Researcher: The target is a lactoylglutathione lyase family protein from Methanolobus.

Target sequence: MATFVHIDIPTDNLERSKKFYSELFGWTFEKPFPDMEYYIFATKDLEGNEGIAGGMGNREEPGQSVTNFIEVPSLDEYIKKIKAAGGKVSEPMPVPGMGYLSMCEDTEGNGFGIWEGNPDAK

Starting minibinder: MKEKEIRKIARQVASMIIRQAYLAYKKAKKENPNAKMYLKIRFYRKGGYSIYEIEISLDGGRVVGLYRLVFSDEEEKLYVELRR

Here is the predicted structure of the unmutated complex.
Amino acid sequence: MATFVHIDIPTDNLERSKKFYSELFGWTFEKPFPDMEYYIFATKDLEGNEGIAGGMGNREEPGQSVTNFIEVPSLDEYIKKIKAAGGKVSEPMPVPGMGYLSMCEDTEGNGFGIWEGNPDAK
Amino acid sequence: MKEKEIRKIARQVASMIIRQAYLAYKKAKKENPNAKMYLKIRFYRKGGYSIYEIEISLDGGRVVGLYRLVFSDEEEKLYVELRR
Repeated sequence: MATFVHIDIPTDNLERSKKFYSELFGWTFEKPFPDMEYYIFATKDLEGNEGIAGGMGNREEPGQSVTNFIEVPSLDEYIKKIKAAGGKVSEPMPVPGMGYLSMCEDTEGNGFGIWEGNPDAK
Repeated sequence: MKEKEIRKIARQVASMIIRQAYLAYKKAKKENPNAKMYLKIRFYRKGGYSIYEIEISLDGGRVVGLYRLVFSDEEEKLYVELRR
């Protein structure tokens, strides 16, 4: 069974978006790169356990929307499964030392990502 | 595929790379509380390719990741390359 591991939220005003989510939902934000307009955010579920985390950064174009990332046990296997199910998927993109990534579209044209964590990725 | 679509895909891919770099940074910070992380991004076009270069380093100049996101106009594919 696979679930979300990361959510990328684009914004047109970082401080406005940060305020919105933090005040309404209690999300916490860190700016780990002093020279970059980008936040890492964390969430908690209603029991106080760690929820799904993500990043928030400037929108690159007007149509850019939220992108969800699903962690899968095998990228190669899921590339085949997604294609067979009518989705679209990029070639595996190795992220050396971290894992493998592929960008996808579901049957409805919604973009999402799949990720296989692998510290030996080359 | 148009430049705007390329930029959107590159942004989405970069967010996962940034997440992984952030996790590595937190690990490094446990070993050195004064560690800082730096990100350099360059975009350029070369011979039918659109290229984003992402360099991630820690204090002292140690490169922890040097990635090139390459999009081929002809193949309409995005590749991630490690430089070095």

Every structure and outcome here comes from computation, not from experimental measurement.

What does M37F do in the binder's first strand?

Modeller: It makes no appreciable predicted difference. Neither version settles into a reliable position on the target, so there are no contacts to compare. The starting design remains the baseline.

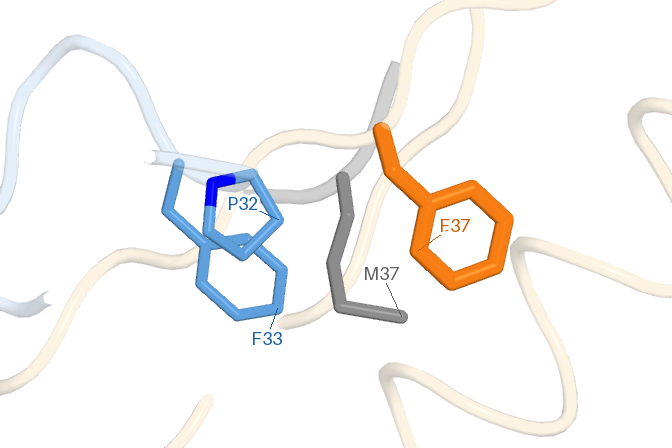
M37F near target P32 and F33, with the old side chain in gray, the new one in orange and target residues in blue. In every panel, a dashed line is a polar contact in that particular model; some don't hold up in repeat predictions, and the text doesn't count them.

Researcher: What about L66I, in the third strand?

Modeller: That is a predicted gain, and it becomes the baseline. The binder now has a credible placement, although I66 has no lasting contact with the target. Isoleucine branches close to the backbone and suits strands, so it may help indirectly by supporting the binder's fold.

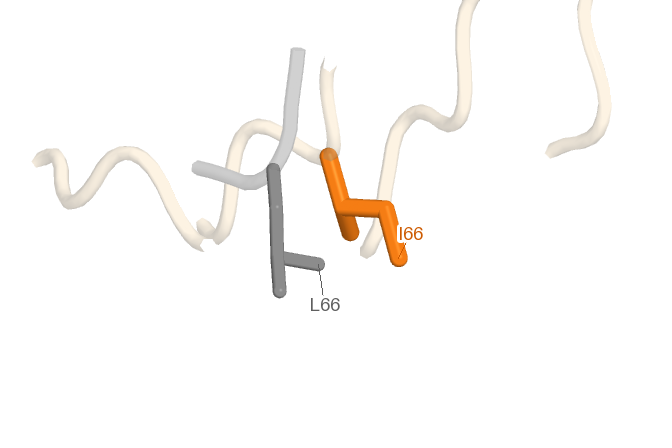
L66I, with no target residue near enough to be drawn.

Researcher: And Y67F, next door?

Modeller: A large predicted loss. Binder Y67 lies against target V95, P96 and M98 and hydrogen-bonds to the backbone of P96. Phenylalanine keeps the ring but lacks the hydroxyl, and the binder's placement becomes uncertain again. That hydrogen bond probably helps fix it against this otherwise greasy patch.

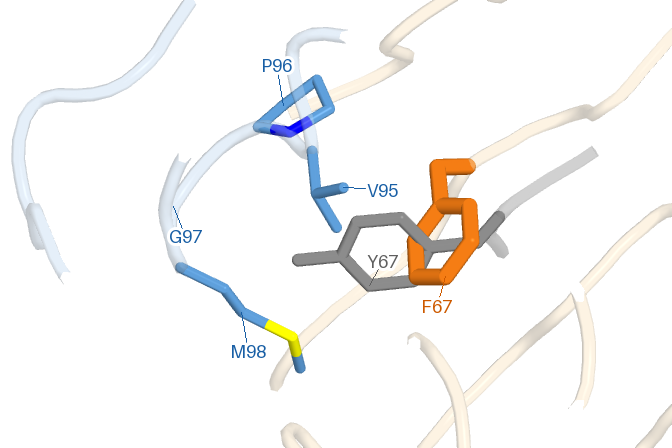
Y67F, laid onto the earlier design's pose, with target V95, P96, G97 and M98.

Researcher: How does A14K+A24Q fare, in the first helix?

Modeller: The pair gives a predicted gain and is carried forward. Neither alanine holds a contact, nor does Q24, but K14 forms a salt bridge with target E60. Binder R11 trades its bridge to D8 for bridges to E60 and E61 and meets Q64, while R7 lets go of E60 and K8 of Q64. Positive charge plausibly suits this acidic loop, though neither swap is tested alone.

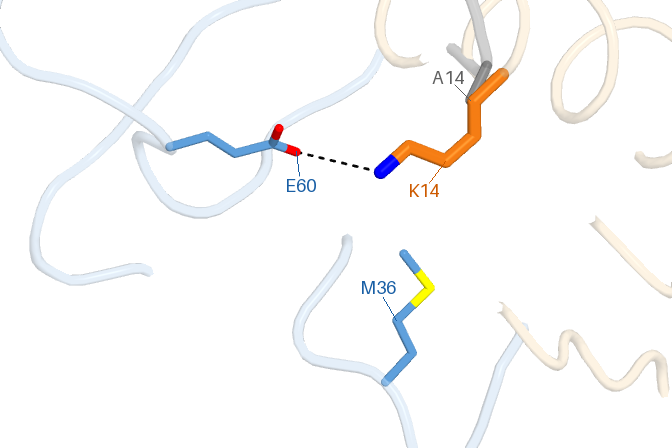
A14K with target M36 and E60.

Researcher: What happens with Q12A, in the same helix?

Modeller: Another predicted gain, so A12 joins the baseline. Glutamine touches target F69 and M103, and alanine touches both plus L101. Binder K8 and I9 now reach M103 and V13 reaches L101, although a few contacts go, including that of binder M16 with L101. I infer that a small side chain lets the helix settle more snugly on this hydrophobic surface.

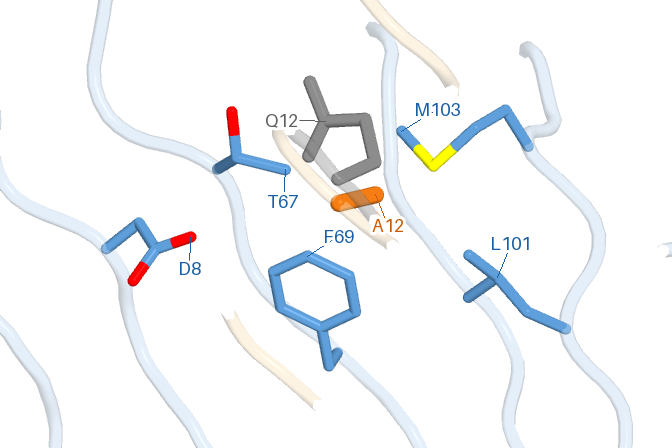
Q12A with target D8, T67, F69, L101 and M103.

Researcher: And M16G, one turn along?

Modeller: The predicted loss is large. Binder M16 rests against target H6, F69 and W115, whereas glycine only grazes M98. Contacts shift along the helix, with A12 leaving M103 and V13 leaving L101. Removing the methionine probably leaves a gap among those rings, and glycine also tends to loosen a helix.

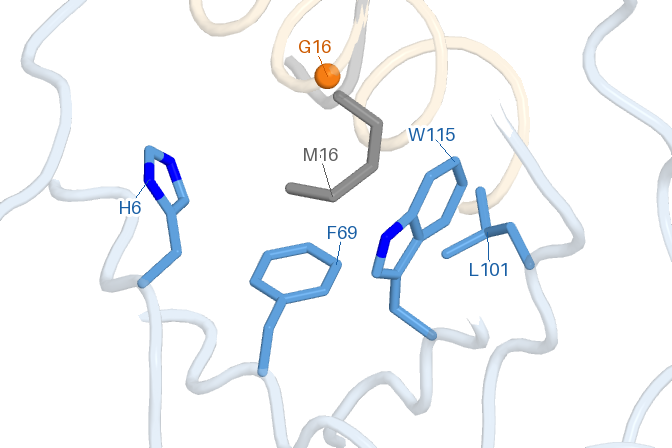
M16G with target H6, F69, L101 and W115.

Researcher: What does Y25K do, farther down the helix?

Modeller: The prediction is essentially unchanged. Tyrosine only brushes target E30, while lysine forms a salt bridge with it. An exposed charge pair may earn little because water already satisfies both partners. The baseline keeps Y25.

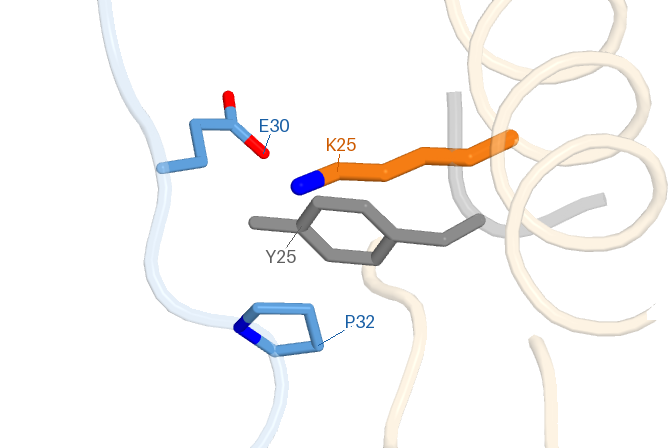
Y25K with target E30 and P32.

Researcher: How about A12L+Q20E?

== == ==

#### [Task item]
Give again the lines of the listing above that run from the one with "Researcher: What about" up to and including the one with "Researcher: And M16G, one turn along?". Keep them exact and omit the pictures.

#### [Response area]
Researcher: What about L66I, in the third strand?

Modeller: That is a predicted gain, and it becomes the baseline. The binder now has a credible placement, although I66 has no lasting contact with the target. Isoleucine branches close to the backbone and suits strands, so it may help indirectly by supporting the binder's fold.

L66I, with no target residue near enough to be drawn.

Researcher: And Y67F, next door?

Modeller: A large predicted loss. Binder Y67 lies against target V95, P96 and M98 and hydrogen-bonds to the backbone of P96. Phenylalanine keeps the ring but lacks the hydroxyl, and the binder's placement becomes uncertain again. That hydrogen bond probably helps fix it against this otherwise greasy patch.

Y67F, laid onto the earlier design's pose, with target V95, P96, G97 and M98.

Researcher: How does A14K+A24Q fare, in the first helix?

Modeller: The pair gives a predicted gain and is carried forward. Neither alanine holds a contact, nor does Q24, but K14 forms a salt bridge with target E60. Binder R11 trades its bridge to D8 for bridges to E60 and E61 and meets Q64, while R7 lets go of E60 and K8 of Q64. Positive charge plausibly suits this acidic loop, though neither swap is tested alone.

A14K with target M36 and E60.

Researcher: What happens with Q12A, in the same helix?

Modeller: Another predicted gain, so A12 joins the baseline. Glutamine touches target F69 and M103, and alanine touches both plus L101. Binder K8 and I9 now reach M103 and V13 reaches L101, although a few contacts go, including that of binder M16 with L101. I infer that a small side chain lets the helix settle more snugly on this hydrophobic surface.

Q12A with target D8, T67, F69, L101 and M103.

Researcher: And M16G, one turn along?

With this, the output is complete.